• Danny, the computer scientist brother of young people’s author William Sleator, had a hard time learning to read when he was a young child. One day, he went with his father to his father’s lab. Left alone for a short time, he studied a fire alarm on the wall and deciphered the word PULL. Having deciphered the word, he then followed the instructions and pulled, setting off the fire alarm. His father was not upset; instead, he was happy that Danny was finally showing signs that he was not illiterate.
• The grandmother of young adult author Chris Crutcher used to tell him a story about when his father was a boy. In the sixth grade, he came home and told her, “A lot of the other kids in my class think I’m arrogant.” She told him that he could change the other kids’ opinion of him by doing such things as not answering every question the teacher asked and letting the other kids have a chance to answer a few questions. Chris’ father thought for a moment, then said, “Naw, I’d rather be arrogant.”

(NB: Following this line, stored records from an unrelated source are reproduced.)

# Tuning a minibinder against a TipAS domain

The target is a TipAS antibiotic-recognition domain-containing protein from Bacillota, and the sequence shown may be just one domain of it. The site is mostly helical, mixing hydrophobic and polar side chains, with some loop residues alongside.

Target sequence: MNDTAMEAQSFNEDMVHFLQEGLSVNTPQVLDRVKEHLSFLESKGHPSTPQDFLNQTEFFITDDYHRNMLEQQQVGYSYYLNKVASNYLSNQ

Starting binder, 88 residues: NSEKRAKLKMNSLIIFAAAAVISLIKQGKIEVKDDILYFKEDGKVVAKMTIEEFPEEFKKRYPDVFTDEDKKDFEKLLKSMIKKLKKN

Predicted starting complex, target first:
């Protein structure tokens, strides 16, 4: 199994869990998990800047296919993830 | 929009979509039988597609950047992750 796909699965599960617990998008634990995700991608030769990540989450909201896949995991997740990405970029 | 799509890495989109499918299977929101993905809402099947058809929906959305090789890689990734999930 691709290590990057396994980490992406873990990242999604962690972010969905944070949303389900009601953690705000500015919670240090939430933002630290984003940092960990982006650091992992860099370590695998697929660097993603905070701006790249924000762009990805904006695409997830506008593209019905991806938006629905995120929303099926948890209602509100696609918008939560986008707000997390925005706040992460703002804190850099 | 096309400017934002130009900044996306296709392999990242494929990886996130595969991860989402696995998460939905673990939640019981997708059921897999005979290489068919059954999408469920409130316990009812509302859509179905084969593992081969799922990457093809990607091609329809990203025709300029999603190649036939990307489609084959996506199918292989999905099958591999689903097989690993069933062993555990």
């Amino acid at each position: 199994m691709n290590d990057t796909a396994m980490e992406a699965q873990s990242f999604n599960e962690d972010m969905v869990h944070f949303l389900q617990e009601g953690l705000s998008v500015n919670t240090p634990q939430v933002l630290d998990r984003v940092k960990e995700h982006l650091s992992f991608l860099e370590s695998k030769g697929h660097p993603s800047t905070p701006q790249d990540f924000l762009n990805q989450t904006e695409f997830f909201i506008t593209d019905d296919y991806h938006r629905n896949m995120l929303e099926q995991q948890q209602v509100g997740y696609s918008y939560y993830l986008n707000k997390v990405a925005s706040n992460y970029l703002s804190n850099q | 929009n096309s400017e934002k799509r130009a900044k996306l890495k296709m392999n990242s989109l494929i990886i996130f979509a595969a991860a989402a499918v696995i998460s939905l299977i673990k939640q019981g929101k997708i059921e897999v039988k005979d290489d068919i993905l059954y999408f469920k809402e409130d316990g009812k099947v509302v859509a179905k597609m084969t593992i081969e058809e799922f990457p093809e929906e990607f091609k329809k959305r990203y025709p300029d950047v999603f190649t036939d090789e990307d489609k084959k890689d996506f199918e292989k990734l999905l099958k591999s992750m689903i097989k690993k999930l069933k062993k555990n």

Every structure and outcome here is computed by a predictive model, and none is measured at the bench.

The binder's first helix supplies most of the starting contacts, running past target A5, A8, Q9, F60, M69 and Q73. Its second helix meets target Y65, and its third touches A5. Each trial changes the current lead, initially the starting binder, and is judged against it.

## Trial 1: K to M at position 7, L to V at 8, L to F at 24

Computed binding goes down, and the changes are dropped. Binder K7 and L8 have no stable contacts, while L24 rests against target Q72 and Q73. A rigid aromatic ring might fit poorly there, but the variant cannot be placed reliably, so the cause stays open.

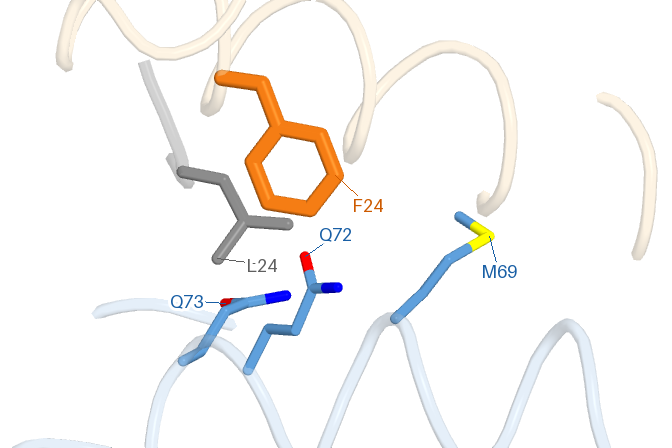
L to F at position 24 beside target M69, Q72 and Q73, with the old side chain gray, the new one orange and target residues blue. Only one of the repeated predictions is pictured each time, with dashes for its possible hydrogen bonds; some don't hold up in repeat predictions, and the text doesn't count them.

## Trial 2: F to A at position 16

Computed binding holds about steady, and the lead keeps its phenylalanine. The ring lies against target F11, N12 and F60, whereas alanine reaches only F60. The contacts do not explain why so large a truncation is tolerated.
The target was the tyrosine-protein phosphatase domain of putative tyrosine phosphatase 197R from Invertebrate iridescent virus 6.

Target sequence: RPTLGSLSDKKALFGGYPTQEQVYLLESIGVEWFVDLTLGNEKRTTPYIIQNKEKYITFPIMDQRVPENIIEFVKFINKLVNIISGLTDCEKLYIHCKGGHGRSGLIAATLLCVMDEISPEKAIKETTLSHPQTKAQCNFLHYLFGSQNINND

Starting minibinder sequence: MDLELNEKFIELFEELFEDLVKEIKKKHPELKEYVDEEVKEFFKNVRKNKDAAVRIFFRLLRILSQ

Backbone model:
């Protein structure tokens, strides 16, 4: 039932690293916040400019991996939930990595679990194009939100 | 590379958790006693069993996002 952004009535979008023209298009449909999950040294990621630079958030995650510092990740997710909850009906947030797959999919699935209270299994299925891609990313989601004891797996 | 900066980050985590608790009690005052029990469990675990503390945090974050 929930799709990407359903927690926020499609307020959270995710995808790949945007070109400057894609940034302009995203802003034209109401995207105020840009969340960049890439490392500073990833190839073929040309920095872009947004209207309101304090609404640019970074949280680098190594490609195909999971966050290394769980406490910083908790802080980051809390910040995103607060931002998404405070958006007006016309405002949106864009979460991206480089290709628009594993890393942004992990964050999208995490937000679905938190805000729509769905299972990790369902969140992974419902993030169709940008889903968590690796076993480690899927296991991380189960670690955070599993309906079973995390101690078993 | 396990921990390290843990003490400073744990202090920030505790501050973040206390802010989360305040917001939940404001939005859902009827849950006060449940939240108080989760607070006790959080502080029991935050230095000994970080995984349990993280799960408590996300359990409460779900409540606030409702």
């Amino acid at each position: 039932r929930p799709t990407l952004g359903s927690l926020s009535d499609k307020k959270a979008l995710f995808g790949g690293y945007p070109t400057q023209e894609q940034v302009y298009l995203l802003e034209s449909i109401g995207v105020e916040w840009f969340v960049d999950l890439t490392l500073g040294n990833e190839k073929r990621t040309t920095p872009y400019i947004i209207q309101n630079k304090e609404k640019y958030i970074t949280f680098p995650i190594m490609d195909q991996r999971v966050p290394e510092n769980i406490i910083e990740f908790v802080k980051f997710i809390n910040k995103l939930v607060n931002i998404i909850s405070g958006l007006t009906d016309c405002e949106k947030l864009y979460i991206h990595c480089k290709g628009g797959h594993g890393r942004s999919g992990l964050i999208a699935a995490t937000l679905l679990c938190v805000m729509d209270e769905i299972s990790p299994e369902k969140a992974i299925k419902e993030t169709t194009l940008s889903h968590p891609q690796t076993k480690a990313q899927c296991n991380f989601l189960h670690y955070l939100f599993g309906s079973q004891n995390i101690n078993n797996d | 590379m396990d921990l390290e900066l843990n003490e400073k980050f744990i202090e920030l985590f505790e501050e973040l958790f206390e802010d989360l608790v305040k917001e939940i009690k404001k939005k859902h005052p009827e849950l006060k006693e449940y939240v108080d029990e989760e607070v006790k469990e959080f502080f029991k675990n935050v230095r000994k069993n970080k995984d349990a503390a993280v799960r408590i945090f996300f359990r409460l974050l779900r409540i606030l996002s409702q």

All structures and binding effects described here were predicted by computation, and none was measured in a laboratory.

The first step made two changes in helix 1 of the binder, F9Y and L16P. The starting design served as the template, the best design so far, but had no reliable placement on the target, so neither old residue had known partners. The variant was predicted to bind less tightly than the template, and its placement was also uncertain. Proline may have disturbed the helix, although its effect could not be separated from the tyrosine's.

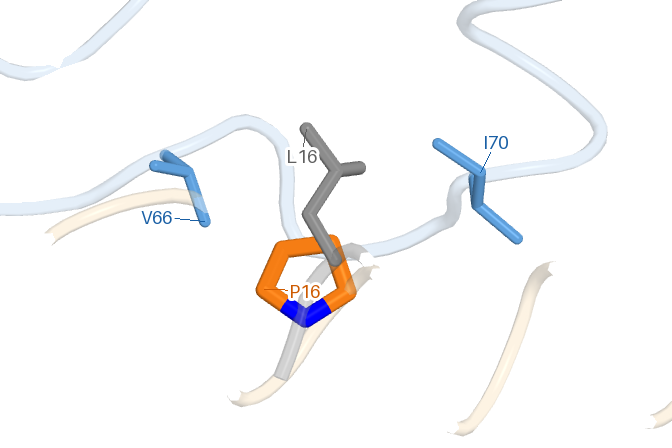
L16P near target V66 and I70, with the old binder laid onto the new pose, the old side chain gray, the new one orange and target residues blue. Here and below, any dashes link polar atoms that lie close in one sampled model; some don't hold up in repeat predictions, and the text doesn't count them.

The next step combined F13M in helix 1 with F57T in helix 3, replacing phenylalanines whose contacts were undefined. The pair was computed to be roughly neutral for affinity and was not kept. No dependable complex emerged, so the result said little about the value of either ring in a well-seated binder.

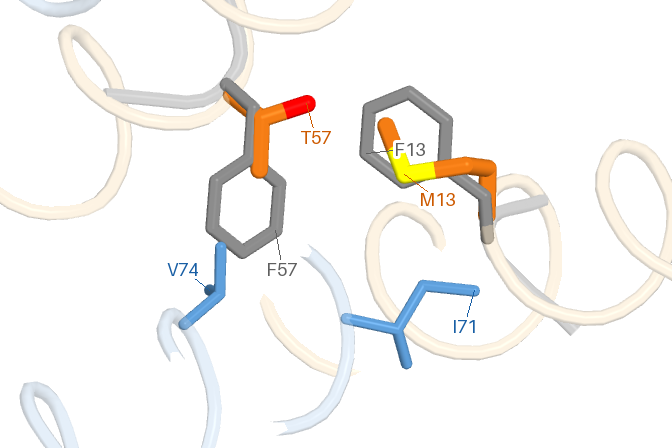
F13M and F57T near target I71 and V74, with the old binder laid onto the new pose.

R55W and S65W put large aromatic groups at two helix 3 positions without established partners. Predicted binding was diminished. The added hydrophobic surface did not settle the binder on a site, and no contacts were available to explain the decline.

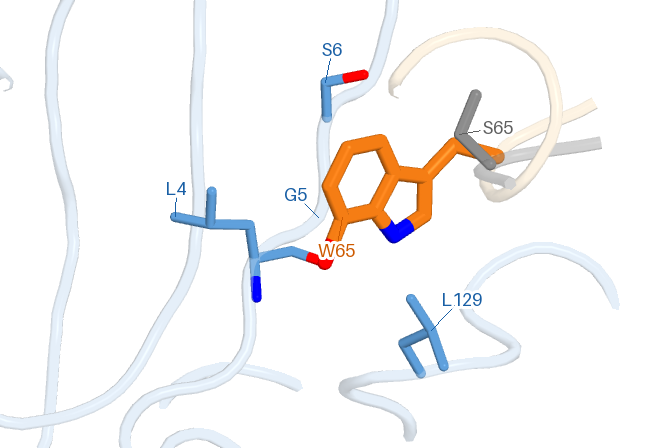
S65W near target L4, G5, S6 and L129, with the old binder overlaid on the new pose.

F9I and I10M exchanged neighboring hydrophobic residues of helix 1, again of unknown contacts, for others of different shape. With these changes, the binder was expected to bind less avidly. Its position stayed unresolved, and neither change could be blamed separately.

• The pupils of a teacher wished to drive evil from the world, so they asked him how to do that. The teacher took his pupils to a dark basement and told them that they would drive the darkness from the basement. First, the teacher told his pupils to use sticks to beat the darkness out of the basement, but that didn’t work. Next, the teacher told his pupils to shout at and curse the darkness to drive it out of the basement, but that didn’t work. Finally, the teacher told his pupils to light a candle.

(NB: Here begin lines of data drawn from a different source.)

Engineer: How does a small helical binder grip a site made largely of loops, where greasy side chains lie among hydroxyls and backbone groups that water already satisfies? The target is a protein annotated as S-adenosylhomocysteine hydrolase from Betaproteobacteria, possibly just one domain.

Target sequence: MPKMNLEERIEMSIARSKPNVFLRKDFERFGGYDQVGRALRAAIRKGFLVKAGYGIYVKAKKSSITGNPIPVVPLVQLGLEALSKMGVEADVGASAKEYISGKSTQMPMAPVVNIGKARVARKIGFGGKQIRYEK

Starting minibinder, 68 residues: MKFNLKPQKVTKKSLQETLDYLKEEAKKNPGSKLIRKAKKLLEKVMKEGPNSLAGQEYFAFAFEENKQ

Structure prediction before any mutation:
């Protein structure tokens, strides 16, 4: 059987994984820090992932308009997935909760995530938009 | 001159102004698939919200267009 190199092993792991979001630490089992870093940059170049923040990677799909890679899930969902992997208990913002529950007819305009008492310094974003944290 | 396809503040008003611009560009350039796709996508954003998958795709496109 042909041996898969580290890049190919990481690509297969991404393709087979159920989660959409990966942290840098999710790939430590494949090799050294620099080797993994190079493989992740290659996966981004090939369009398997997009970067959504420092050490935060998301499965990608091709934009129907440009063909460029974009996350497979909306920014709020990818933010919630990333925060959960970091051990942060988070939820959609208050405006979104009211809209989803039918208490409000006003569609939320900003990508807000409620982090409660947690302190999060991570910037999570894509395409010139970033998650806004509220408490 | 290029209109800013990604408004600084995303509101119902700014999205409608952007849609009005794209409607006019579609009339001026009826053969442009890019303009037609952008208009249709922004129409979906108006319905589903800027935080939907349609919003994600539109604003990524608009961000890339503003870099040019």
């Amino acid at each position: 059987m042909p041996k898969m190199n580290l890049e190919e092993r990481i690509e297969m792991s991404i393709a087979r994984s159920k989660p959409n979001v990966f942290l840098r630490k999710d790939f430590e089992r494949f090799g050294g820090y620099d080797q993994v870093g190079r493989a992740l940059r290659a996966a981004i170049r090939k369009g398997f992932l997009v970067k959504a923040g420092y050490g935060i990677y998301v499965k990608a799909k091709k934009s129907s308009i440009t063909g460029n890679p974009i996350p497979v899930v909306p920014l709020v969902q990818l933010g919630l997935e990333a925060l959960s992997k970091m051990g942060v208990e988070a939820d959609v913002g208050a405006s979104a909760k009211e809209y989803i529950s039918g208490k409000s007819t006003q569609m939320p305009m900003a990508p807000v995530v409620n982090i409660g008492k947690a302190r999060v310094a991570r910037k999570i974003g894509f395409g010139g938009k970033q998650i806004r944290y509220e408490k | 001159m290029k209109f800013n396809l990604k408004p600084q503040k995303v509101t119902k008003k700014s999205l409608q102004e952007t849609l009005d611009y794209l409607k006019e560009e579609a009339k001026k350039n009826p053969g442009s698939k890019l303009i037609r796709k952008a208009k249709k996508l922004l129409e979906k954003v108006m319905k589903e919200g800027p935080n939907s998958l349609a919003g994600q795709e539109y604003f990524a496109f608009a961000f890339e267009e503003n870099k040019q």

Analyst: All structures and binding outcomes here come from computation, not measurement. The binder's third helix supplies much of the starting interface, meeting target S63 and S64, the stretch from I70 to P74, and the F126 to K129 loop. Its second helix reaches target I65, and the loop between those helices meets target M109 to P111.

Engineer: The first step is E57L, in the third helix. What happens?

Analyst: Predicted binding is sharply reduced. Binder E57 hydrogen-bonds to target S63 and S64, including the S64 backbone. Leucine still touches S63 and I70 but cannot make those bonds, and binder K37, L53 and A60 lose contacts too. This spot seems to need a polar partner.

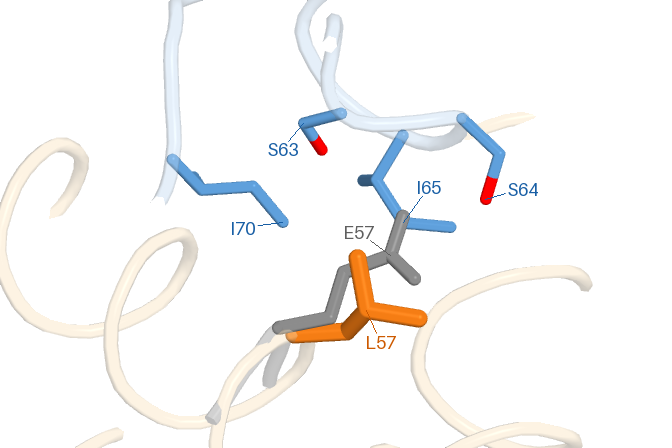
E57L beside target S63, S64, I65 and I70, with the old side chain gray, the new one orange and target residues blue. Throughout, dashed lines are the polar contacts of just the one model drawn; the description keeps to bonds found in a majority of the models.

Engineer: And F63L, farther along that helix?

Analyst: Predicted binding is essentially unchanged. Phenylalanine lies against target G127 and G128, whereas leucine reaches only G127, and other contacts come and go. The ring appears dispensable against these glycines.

• Many students are afraid of being made uncomfortable in the classroom because of exposure to beliefs that are different from their own. Writer Anna Quindlen once asked Elizabeth Castelli, a professor of religion at Barnard College, if she did anything to keep her students from feeling uncomfortable in the classroom. She replied, “It is not my job to make people comfortable. It is [my job] to educate them.” Ms. Quindlen wrote that when she heard this, “I nearly stood up and cheered.”
• Following the 9-11 attack on the World Trade Center, many Americans wanted revenge. A week after the attack, Dean Dorothy Denburg of Barnard College saw many people wearing Barnard College T-shirts on Fifth Avenue in New York passing out leaflets that called for tolerance toward people of all religions and all backgrounds. This took courage as many, many people, including high-ranking American politicians, wanted war, even against a country that had nothing to do with 9-11.
• Not everyone supports giving honorary degrees to celebrities, including royal celebrities. In 1986, Monash University gave Prince Philip an honorary science degree. To protest, the Monash Association of Students gave their own honorary degree — to a 21-month-old Chihuahua. Some people thought the Chihuahua deserved the honorary degree as much as the prince did. Other people disagree, saying that the Chihuahua deserved the honorary degree more than the prince did.
• At times, students become excited by learning. During Spring Quarter of 1970, Ohio University professor Robert DeMott offered a course titled “Writers of the Beat Movement.” The course drew so many students that there was standing room only, with many students spilling out of the classroom and into the hallway. Later in 1970, he taught an Honors course on beat poet Gary Snyder — the class met in a teepee on property owned by an Ohio University art professor.
• Many books for young people have been censored or challenged, although defenders of free speech have often stood up to the would-be censors. For example, a librarian in the New York City school system threatened to quit if Paul Zindel’s novel The Pigman were placed in the library. Her supervisors told her to quit — if students wanted to read The Pigman, they could.
• Actor Will Smith’s father was strongly against illegal drugs. When Will was a teenager, his father drove him around the poorer sections of Philadelphia, showing him bums with nowhere to sleep but doorways. He told Will, “This is what people look like when they do drugs.” Will says, “I never tried drugs because I felt he would kill me. Literally.”